Not just any old ground beef will do, either. To cook a flavorful burger, there has to be some fat content in the ground beef mix. Oliver’s Cafe uses ground beef with an 80 percent/20 percent split of beef and fat. Menayias recommends at least a 7 percent fat content in the ground beef.
“A real lean burger, it’s a lot healthier for you, but it doesn’t taste as good,” Menayias said. “So a real good, tasty burger, it’s got to have some fat into it, because the fat is the thing that gives the flavor in the burger. So if you have a 100 percent lean meat burger, it doesn’t taste good — it tastes like paper.”
Seasonings are usually limited to salt and pepper before cooking. Juicy Burgers & More, which opened in Ballston Spa in 2008 and added a second location in Guilderland in 2009, uses Italian sea salt and fresh ground black pepper for seasoning. However, places such as Scarboroughs Restaurant in Schenectady and Oliver’s use no seasoning.
“We don’t season at all, so you get the full flavor of the beef,” said Scarboroughs owner Patrice Else. “It’s straight ground beef, char grilled.”
Easy does it with the spatula
Blue Ribbon burgers are cooked on a flat grill, and while this process would seem easy enough, there are certain tricks to it. Most importantly, the burger should never be pressed with the spatula, according to Menayias. Although it seems to make the burger cook faster, all it really does is squeeze out all of the juice, and thus the flavor.
“Many guys, many people, or many cooks, or many restaurants, they rush the burger to be cooked quickly,” Menayias said. “And what they do is they — especially if it’s well-done — they put weight on it, or they squeeze it with a spatula. And they squeeze the hell out of it for fast cooking, and what they’re doing, actually — the hamburger is not even cooked, but all the red, the blood, it’s being squeezed out of it, and it looks like it’s done. And if it is done, then it’s too dry, and all the natural juices are out of it.”
An important part of the cooking process is the seal that develops on the meat, which helps keep those all-important juices inside the burger. For this to happen, the temperature on the grill needs to be at least 350 degrees, but no more than 400 F.
“Like any other meat, if your fire or your grill surface is less than 350, then what happens to the meat — especially with a burger or steak — it’s not getting sealed,” Menayias said. “And when you try to flip it or turn it, it gets stuck on the grill. … What happens when the hamburger sticks, it creates open surfaces on the burger, open surfaces on the meat, like lines, because the sticky part stays on the grill, so it creates mini-holes, and all the natural juices drop through the holes.”
The chefs at Circus Cafe divide cooking time between a char grill and a flat-top grill, creating a mix of both methods of cooking.

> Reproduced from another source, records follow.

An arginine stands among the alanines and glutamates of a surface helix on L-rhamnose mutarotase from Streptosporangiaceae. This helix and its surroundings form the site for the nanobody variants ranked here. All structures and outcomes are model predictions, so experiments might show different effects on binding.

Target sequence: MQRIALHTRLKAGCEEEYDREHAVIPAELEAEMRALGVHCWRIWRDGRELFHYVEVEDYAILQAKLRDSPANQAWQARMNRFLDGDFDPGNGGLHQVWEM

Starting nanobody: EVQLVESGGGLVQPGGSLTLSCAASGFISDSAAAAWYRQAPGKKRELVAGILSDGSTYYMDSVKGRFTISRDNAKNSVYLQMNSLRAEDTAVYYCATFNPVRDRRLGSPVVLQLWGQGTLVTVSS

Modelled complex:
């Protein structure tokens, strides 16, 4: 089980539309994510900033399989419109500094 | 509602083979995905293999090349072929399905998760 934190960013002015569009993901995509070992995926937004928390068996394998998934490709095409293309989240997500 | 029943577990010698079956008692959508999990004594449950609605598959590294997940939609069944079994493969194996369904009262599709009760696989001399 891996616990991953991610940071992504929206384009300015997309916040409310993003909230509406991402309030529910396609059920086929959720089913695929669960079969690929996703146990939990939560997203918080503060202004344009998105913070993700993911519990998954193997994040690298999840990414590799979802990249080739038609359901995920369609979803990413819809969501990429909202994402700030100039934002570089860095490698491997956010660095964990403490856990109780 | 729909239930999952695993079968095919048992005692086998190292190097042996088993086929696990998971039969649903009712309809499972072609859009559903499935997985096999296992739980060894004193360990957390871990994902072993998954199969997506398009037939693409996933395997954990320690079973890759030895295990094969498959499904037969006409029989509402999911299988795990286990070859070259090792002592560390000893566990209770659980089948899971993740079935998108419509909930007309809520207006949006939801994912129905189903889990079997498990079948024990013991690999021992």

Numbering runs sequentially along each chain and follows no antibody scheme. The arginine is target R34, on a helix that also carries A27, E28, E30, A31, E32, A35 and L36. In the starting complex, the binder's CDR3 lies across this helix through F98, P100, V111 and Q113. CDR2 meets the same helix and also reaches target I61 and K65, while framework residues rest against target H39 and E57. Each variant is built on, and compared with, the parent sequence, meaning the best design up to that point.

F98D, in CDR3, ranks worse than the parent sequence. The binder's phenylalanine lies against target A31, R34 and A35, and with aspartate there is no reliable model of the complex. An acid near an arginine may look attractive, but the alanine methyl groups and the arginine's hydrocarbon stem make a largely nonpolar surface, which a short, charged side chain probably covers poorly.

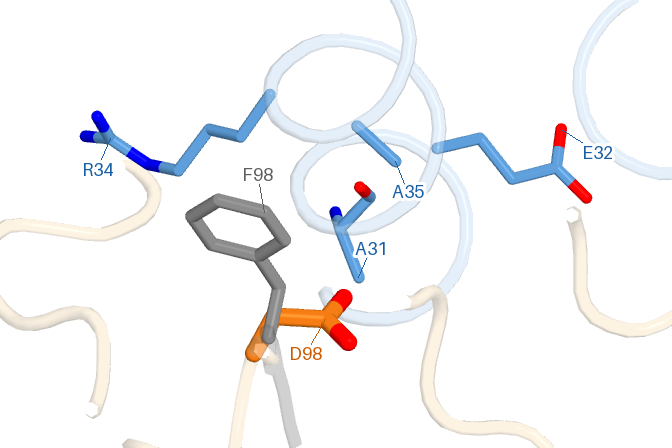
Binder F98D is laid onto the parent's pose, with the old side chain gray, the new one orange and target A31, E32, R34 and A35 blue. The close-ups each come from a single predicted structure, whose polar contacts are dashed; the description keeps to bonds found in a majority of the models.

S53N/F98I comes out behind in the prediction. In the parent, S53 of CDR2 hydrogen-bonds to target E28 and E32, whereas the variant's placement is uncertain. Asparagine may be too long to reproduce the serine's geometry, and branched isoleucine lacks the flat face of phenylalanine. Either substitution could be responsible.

“We start them on the char and finish on the flat-top, so it’s not that total char taste,” MacLean said. “You get the crunch from the char, but the juiciness from the flat-top. That’s really the secret of our burger.”
‘You have to cook with love’
Bobby Mitchell, owner of Juicy Burgers, started his small franchise with the goal of upping the quality of a typical fast-food burger. Although the restaurant is set up like a fast-food establishment, the burgers are cooked anywhere from rare to well-done depending on your liking. The burgers are cooked in a broiler, but Mitchell was tight-lipped about the actual process.
“There are things that we don’t do that we don’t believe in — certain cooking aspects that other people do that we don’t,” Mitchell said. “That’s our secret.”
However, he did reveal the most important ingredient in the Juicy Burgers recipe.
“You have to cook with love, or else it’s not going to be a burger, a good burger,” Mitchell said. “You have to have passion for what you do. You need to surround yourself with competent people. Without that, you don’t have a restaurant, and you sure don’t have a good burger.”